Berkeley – People in the cold north apparently have different bacteria in the intestine than those in the south. In colder regions were to be found on average more bacteria that cause a higher body weight, researchers report in the “Biology Letters” of the British Royal Society. From an evolutionary perspective this is quite reasonable. Organisms with higher weight percentage is less heat lost because with them the ratio between surface and volume is more favorable.
their investigation crawled Taichi Suzuki of the University of California in Berkeley and Michael Worobey of the University of Arizona in Tucson six studies with data from a total of 1,020 subjects from 23 countries. The focus was on two strains of bacteria in the human gut that help determine the weight of a human being: Firmicutes and Bacteroidetes. Previous studies had shown that the probability of morbid obesity is increasing with increasing proportion of Firmicutes and dwindling proportion of Bacteroidetes bacteria.A fatal connection
In the data analysis, a correlation between latitude of residence and Firmicutes respective share was: The cooler the region of residence of a subject, he had the more fattening foods bacteria in the medium in the digestive tract. The proportion of Bacteroidetes decreased, although not in equal strength.
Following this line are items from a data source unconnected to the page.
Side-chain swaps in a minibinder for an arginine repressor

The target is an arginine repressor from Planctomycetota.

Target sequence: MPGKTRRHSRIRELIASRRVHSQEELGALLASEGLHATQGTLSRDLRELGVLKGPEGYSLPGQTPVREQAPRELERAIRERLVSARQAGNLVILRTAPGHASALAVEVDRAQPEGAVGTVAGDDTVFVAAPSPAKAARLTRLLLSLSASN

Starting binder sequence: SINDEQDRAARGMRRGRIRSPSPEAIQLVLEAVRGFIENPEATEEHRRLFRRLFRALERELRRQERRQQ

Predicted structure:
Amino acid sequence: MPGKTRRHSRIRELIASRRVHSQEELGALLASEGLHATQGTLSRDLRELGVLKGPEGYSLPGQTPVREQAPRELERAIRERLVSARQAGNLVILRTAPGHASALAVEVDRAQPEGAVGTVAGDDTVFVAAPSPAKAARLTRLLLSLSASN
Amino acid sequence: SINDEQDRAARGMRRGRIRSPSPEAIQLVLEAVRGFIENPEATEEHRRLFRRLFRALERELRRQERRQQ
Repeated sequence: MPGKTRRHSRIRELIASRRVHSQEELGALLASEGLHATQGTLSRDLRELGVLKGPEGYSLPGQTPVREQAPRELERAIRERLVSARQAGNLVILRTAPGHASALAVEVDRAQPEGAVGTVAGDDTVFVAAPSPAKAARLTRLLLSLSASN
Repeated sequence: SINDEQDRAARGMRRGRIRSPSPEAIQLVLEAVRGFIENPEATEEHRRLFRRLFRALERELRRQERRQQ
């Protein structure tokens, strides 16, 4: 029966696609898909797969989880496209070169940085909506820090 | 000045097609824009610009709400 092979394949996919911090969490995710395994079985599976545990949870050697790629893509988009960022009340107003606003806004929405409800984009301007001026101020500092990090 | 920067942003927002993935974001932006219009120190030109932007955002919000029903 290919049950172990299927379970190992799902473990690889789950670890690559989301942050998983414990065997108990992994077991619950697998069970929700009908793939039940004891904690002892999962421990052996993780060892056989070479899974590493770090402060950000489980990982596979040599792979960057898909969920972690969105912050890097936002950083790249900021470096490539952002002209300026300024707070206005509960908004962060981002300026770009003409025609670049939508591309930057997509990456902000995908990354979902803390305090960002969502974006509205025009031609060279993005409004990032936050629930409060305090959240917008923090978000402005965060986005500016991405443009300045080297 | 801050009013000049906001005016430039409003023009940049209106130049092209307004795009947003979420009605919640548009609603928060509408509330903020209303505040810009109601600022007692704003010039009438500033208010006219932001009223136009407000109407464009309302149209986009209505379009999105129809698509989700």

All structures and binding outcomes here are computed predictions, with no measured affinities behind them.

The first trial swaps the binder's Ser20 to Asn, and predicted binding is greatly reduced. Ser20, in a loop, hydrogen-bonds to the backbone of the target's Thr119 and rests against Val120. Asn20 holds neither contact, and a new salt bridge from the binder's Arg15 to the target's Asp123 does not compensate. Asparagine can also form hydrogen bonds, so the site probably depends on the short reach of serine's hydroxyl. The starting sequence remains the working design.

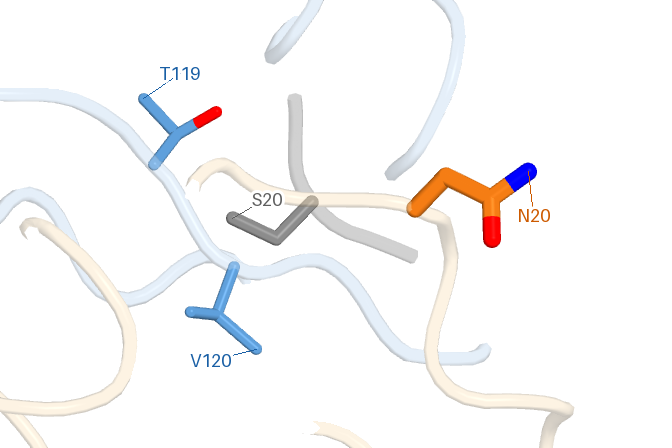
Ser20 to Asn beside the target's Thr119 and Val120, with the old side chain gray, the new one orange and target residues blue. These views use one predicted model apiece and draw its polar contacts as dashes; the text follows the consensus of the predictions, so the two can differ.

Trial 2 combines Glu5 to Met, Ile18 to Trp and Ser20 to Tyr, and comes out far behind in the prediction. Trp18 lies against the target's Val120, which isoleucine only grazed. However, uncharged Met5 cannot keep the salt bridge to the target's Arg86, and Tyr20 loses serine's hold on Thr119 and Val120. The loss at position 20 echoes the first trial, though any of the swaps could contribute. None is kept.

The highly efficient Firmicutes can be converted into nutritious sugar and fat molecules almost all food components. Even fiber is almost fully utilized. Therefore, people place a higher proportion of Firmicutes in the gut rather put on weight, the researchers explain. “The effective fat burning and conversion of nutrients is important for residents of colder regions than in warmer climates.”
The pattern of our intestinal colonization is amazingly stable. Although man excretes trillion bacteria in the feces regularly, the resident bacterial strains can keep in their home. And although the man swallows every day new bacteria, which can be long-established germs while away from the newcomers hardly.